EXTRACTED ENTRIES: Begin
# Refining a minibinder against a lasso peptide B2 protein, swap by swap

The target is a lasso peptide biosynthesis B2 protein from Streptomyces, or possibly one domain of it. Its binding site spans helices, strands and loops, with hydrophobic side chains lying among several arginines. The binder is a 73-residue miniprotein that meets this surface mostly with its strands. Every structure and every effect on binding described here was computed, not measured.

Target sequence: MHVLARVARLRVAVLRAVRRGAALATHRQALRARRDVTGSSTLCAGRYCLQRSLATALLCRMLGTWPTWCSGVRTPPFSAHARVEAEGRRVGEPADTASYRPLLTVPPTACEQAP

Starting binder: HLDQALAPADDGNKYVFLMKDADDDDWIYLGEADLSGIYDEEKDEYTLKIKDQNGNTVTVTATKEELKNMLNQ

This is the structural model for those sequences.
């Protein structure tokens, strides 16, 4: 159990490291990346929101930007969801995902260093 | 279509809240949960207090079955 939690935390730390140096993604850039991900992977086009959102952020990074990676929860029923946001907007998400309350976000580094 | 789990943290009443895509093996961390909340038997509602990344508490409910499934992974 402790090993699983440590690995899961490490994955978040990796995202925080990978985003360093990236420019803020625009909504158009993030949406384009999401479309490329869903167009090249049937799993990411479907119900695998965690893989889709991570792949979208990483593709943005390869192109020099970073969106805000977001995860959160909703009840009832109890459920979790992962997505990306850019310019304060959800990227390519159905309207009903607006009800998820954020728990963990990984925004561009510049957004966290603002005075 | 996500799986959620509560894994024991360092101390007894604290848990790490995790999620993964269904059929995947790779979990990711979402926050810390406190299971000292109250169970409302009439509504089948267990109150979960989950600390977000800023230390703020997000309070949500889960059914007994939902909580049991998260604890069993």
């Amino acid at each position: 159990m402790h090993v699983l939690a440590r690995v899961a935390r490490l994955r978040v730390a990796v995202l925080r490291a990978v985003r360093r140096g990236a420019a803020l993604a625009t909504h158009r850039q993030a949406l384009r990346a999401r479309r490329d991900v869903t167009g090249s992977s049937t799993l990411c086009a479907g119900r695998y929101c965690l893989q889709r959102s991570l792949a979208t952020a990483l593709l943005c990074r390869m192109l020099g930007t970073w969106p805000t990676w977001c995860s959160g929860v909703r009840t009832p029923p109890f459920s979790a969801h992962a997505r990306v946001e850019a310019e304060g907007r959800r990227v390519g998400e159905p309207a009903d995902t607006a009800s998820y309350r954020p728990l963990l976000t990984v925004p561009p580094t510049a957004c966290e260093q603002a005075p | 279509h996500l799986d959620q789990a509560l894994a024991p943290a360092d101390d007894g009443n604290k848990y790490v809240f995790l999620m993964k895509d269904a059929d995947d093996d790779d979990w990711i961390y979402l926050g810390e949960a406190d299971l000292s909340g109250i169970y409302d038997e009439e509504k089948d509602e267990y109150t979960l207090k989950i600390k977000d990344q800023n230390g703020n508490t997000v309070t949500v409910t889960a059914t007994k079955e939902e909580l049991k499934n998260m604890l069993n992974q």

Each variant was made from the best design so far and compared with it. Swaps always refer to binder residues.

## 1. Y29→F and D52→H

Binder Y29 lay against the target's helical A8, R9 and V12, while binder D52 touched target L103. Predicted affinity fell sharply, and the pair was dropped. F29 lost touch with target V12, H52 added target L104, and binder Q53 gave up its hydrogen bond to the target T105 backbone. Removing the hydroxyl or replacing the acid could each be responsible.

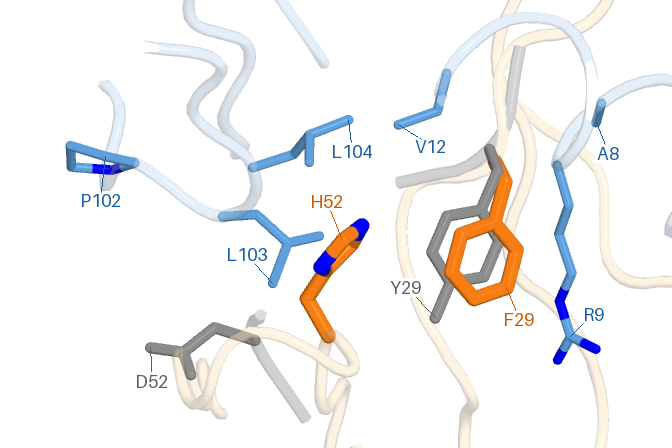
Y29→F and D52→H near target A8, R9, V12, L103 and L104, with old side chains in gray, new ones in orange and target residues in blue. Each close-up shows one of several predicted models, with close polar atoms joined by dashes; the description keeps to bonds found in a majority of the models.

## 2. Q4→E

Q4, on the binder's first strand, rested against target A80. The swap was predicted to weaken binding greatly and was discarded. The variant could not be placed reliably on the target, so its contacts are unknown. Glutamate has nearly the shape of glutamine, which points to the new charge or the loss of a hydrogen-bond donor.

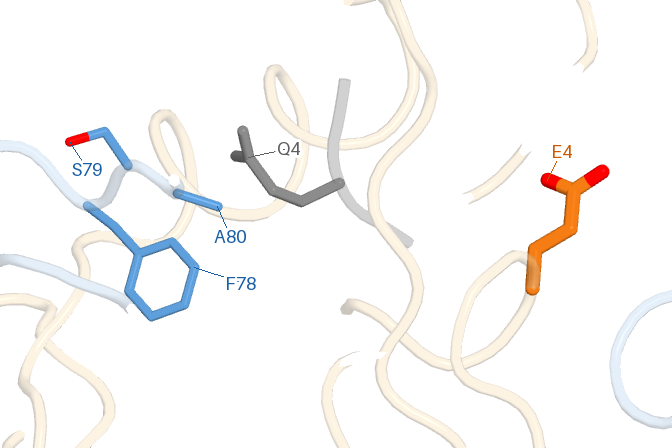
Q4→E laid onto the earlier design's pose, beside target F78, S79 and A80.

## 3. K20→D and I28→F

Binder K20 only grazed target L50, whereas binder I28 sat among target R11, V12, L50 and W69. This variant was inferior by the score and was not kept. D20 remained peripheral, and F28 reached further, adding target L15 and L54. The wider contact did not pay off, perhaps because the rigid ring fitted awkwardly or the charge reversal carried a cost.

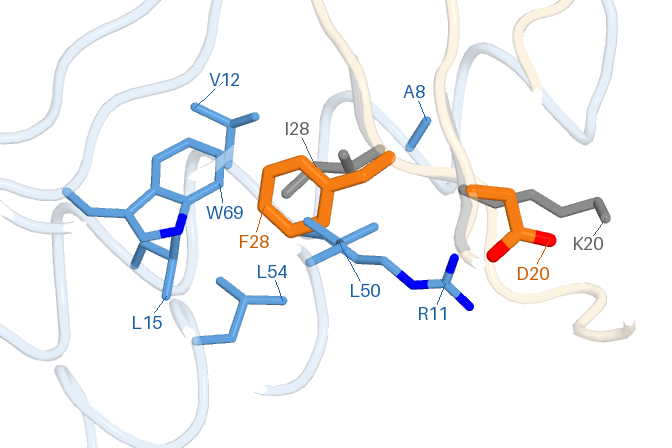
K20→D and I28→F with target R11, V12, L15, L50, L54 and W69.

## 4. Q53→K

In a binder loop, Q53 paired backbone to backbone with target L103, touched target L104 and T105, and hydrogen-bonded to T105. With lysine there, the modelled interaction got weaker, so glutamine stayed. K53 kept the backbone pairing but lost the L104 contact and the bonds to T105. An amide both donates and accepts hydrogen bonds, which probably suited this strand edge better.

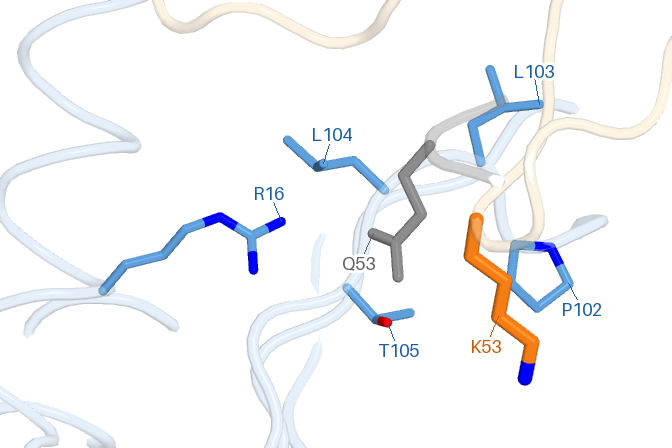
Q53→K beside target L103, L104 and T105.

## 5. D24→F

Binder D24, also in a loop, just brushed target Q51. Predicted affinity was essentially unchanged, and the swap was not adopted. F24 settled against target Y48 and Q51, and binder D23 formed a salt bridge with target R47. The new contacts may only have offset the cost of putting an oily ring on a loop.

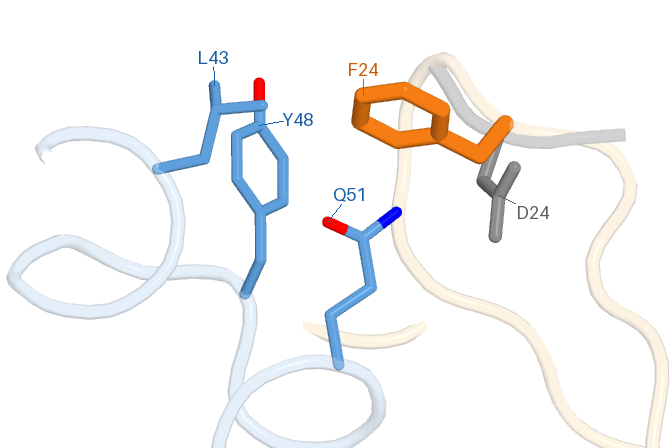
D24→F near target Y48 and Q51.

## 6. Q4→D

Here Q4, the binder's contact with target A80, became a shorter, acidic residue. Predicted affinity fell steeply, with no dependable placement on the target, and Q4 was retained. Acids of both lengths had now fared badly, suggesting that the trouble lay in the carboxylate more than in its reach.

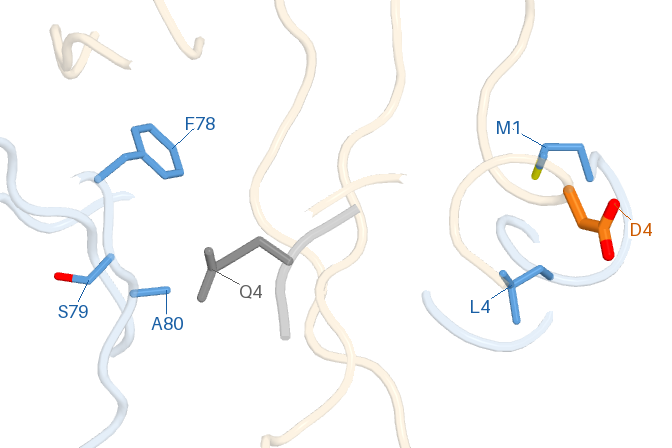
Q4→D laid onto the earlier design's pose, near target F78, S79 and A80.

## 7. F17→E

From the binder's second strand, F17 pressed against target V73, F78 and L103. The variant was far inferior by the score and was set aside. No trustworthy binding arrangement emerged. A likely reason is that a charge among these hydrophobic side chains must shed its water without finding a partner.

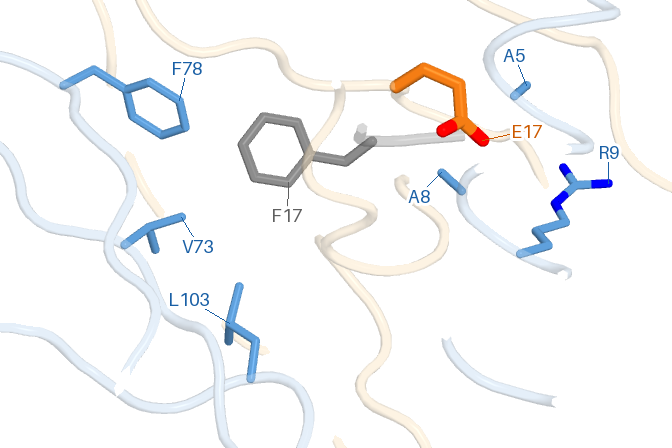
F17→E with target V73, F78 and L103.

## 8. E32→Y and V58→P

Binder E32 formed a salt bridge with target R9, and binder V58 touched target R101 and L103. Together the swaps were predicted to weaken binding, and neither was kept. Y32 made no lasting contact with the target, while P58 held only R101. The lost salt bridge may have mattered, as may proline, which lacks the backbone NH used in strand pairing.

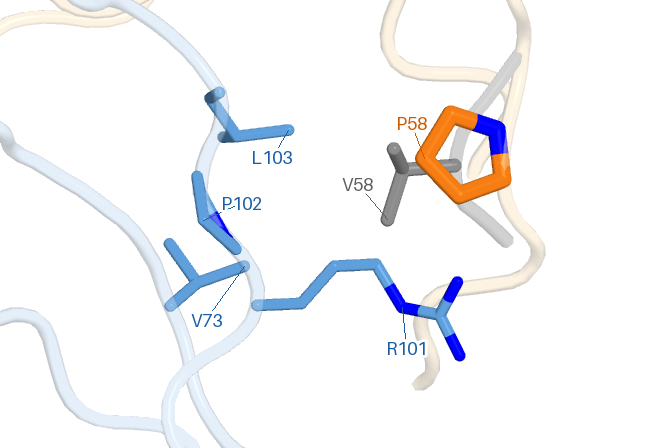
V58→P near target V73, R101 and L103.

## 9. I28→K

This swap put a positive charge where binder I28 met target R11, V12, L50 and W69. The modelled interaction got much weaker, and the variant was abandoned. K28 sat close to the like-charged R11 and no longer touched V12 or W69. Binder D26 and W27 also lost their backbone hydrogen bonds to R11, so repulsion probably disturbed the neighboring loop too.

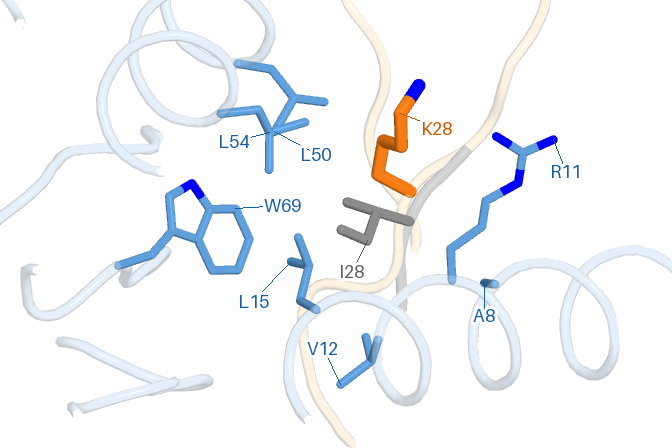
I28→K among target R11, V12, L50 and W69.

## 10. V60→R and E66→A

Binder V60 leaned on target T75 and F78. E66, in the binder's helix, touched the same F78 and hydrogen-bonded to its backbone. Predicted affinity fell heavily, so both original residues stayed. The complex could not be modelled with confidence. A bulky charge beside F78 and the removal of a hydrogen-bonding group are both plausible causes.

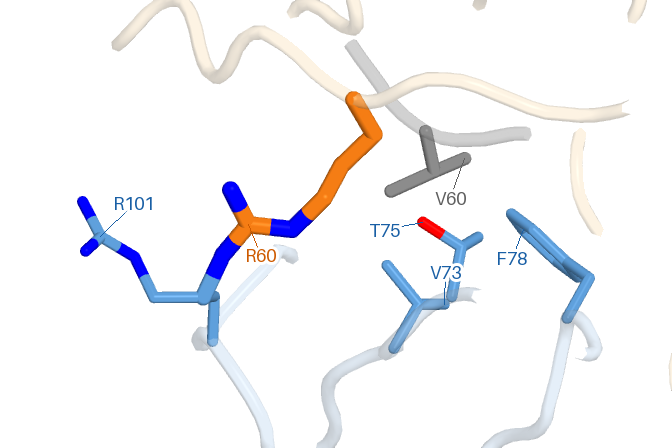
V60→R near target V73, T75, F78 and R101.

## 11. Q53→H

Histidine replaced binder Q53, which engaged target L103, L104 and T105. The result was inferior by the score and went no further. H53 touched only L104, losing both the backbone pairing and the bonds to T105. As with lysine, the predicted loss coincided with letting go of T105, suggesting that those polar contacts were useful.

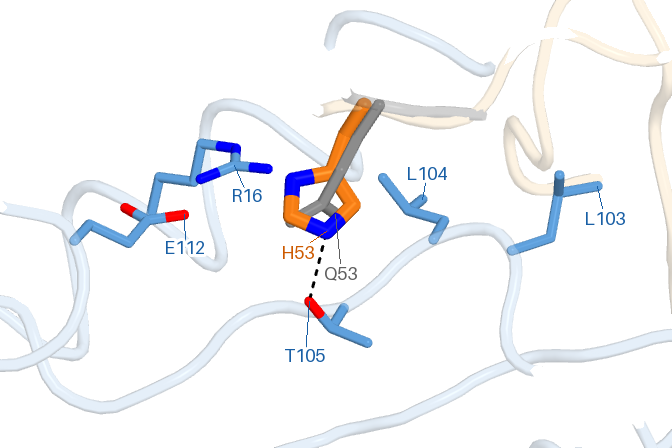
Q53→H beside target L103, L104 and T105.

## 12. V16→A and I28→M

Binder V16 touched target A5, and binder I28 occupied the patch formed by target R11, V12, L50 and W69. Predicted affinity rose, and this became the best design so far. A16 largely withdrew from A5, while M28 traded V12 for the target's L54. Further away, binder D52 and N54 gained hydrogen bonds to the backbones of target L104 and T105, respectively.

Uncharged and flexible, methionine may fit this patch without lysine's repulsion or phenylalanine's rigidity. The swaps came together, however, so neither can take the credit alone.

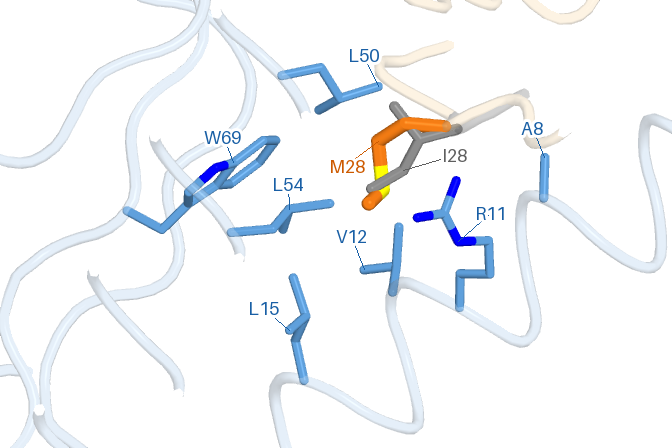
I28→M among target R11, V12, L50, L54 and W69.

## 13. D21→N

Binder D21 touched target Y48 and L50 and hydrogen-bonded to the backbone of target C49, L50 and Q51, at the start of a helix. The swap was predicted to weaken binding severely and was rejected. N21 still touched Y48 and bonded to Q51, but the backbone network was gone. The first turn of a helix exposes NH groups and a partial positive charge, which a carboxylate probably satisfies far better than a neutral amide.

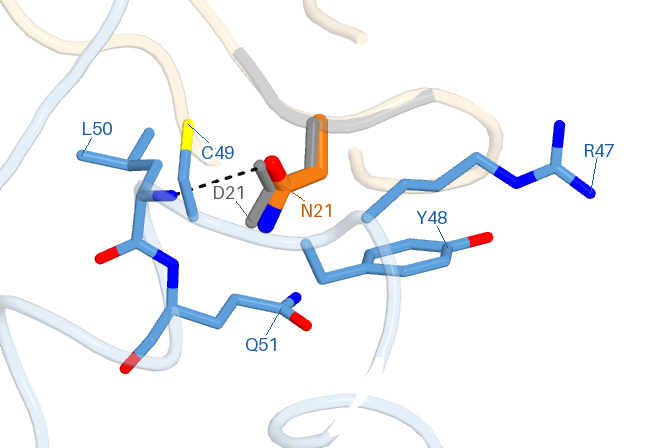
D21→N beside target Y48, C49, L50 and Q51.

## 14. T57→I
EXTRACTED ENTRIES: End
* [TASK REQUIREMENTS]
Gather each line in the entries above where the string "onto" is found.

* [EXERCISE ANSWER]
Q4→E laid onto the earlier design's pose, beside target F78, S79 and A80.
Q4→D laid onto the earlier design's pose, near target F78, S79 and A80.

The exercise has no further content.